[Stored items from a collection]

*** Block opens ***

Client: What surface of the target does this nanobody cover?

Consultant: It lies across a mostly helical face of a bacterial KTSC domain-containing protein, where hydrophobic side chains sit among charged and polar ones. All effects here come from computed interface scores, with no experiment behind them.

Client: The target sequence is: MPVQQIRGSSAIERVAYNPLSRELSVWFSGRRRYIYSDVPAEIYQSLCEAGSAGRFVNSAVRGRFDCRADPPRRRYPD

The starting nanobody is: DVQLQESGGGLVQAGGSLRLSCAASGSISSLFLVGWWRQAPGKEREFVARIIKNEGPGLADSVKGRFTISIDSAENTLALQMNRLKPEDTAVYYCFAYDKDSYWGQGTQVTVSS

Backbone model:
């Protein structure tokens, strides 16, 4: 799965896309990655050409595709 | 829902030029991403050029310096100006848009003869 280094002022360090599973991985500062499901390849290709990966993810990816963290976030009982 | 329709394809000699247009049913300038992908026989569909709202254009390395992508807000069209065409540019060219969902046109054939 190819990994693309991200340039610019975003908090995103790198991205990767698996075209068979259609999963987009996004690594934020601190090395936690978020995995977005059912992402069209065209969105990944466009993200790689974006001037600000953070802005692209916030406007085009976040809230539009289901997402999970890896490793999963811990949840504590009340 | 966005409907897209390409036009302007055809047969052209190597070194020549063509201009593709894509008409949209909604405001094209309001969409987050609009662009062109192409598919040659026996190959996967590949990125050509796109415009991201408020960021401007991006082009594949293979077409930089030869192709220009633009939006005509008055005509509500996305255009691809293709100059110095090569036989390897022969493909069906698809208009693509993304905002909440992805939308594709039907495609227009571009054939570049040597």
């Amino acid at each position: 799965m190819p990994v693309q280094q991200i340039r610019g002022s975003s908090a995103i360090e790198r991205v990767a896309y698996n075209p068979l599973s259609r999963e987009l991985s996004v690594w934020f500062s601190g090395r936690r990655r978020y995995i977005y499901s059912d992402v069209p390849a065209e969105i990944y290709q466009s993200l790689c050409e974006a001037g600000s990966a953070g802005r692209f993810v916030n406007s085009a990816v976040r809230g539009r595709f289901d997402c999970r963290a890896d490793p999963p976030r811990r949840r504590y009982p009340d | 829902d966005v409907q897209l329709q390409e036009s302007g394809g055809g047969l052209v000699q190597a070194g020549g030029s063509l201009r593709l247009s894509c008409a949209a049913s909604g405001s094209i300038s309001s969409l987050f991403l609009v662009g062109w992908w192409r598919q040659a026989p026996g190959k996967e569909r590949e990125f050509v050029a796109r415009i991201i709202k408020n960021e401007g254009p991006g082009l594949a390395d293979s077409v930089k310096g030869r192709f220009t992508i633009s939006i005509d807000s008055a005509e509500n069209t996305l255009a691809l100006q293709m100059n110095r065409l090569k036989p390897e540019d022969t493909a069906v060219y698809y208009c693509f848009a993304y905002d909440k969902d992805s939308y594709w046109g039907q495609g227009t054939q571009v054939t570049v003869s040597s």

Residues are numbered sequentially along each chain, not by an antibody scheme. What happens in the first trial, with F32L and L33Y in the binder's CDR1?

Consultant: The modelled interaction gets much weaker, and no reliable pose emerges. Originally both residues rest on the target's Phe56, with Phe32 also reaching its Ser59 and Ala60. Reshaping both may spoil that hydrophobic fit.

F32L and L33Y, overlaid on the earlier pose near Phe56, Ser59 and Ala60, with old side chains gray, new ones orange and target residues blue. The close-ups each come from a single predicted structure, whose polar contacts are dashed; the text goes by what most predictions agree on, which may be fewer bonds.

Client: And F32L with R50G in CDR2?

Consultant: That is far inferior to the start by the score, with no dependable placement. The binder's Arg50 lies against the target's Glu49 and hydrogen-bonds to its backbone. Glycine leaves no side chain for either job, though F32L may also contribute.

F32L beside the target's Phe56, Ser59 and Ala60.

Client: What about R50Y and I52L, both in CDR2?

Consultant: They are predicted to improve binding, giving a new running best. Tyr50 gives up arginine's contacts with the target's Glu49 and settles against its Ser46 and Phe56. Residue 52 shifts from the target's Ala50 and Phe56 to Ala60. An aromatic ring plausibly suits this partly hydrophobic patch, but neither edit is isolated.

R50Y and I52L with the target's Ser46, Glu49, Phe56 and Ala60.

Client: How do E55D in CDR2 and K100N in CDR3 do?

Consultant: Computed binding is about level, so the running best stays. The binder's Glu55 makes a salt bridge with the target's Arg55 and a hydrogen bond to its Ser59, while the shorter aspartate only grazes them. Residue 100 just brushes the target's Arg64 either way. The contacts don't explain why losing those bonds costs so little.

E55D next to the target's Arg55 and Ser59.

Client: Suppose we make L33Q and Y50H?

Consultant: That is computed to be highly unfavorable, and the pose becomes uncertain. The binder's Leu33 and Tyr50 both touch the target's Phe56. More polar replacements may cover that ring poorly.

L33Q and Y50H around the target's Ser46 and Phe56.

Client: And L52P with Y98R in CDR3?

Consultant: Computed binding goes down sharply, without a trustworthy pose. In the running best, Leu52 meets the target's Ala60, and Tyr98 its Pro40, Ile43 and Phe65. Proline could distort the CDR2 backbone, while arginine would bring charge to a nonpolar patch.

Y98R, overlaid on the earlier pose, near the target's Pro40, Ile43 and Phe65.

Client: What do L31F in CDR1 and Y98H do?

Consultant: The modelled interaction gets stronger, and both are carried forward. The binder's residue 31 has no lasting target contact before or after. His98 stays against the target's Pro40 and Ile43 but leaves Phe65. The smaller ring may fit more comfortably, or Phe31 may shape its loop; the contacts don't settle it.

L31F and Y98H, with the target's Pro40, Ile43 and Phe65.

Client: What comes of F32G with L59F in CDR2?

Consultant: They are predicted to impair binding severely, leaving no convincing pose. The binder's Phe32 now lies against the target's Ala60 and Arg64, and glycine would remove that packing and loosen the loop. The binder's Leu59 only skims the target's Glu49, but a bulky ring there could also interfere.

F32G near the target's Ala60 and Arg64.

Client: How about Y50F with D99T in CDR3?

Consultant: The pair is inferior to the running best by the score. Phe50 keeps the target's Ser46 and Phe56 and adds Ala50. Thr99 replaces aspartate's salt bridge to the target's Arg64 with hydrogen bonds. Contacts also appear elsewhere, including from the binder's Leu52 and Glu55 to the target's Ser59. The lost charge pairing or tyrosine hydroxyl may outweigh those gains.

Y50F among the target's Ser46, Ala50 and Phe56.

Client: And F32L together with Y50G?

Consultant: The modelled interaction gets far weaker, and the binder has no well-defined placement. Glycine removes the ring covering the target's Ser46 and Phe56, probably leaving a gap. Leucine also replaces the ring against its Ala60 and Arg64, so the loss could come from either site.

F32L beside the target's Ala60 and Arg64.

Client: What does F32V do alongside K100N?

*** Block closes ***

PROBLEM DESCRIPTION —
Return every line from the records above that holds the word "patch".

RESULT OF THIS EXERCISE —
Consultant: They are predicted to improve binding, giving a new running best. Tyr50 gives up arginine's contacts with the target's Glu49 and settles against its Ser46 and Phe56. Residue 52 shifts from the target's Ala50 and Phe56 to Ala60. An aromatic ring plausibly suits this partly hydrophobic patch, but neither edit is isolated.
Consultant: Computed binding goes down sharply, without a trustworthy pose. In the running best, Leu52 meets the target's Ala60, and Tyr98 its Pro40, Ile43 and Phe65. Proline could distort the CDR2 backbone, while arginine would bring charge to a nonpolar patch.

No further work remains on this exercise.